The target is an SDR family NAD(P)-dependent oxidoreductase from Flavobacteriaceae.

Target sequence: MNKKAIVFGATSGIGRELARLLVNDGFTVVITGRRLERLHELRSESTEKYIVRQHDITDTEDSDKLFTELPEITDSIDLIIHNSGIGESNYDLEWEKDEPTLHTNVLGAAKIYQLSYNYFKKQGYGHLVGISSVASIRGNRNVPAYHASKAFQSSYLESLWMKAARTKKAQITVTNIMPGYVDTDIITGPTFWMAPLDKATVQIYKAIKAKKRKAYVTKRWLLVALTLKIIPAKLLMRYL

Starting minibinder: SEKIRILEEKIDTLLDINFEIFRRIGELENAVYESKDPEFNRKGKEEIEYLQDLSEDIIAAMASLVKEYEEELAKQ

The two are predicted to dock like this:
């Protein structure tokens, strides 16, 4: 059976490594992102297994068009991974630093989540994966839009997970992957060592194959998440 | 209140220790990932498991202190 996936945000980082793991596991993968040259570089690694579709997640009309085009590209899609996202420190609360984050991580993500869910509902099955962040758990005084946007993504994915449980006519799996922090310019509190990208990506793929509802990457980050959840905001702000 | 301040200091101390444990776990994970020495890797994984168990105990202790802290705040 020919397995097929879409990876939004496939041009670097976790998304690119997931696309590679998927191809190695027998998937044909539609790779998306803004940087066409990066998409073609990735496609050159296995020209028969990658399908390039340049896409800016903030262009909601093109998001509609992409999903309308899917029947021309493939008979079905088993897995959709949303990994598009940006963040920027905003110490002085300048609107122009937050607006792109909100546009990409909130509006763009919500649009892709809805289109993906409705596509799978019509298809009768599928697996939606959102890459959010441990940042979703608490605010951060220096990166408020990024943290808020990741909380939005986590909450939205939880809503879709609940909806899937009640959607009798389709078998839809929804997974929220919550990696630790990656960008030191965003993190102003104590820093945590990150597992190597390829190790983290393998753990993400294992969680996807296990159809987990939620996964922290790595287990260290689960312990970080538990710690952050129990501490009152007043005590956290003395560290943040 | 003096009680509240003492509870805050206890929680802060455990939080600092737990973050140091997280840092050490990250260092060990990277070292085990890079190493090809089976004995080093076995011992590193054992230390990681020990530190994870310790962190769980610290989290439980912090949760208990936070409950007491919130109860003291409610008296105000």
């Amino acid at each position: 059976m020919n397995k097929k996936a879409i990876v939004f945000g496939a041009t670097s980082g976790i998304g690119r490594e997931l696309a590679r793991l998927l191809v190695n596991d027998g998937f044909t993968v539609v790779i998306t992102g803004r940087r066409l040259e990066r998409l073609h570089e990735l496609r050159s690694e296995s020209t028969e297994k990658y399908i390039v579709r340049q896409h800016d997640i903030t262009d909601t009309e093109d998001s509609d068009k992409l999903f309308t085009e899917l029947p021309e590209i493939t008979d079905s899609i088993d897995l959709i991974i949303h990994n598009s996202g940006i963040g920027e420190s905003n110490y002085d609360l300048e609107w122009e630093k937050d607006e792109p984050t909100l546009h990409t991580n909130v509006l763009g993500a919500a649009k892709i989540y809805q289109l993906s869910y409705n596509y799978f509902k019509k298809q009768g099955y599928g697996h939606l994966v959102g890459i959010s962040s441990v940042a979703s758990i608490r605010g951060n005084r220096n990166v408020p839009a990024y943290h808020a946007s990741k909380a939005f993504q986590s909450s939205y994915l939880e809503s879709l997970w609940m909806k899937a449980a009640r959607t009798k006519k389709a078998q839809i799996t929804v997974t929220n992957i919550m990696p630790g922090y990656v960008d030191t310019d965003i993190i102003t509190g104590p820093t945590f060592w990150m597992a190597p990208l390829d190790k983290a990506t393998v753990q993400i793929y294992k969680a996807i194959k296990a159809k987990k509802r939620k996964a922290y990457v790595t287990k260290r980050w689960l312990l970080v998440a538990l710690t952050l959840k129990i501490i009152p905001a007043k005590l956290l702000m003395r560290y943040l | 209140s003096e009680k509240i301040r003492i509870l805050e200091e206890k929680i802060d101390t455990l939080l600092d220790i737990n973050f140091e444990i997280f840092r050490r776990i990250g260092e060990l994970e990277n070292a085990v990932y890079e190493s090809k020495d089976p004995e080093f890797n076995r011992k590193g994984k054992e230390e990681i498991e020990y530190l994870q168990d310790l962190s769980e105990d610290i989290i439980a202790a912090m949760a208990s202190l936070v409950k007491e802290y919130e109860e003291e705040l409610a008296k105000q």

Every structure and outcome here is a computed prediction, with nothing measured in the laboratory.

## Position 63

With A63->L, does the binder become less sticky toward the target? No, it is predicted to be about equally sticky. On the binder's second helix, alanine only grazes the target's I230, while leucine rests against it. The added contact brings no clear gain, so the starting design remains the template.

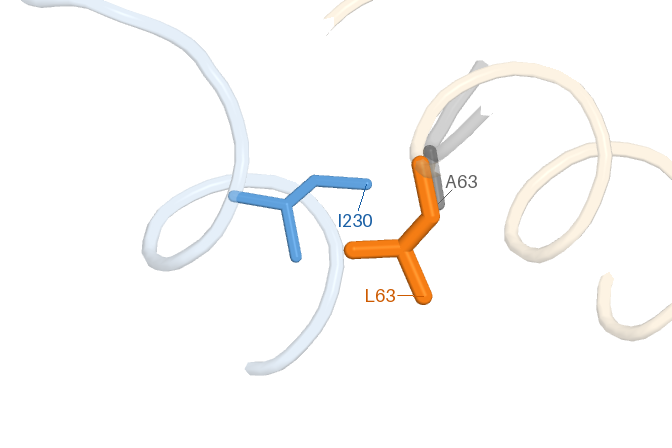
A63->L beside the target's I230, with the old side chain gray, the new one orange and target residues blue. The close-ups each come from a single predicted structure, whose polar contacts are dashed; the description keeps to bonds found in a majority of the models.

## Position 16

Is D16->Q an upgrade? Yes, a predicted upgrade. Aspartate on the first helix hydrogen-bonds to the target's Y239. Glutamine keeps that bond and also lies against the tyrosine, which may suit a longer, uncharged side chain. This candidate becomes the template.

__________________________________________________

EXERCISE PROMPT: Find the word "chain" in the entries above, then copy each line that holds it.

THE ANSWER:
A63->L beside the target's I230, with the old side chain gray, the new one orange and target residues blue. The close-ups each come from a single predicted structure, whose polar contacts are dashed; the description keeps to bonds found in a majority of the models.
Is D16->Q an upgrade? Yes, a predicted upgrade. Aspartate on the first helix hydrogen-bonds to the target's Y239. Glutamine keeps that bond and also lies against the tyrosine, which may suit a longer, uncharged side chain. This candidate becomes the template.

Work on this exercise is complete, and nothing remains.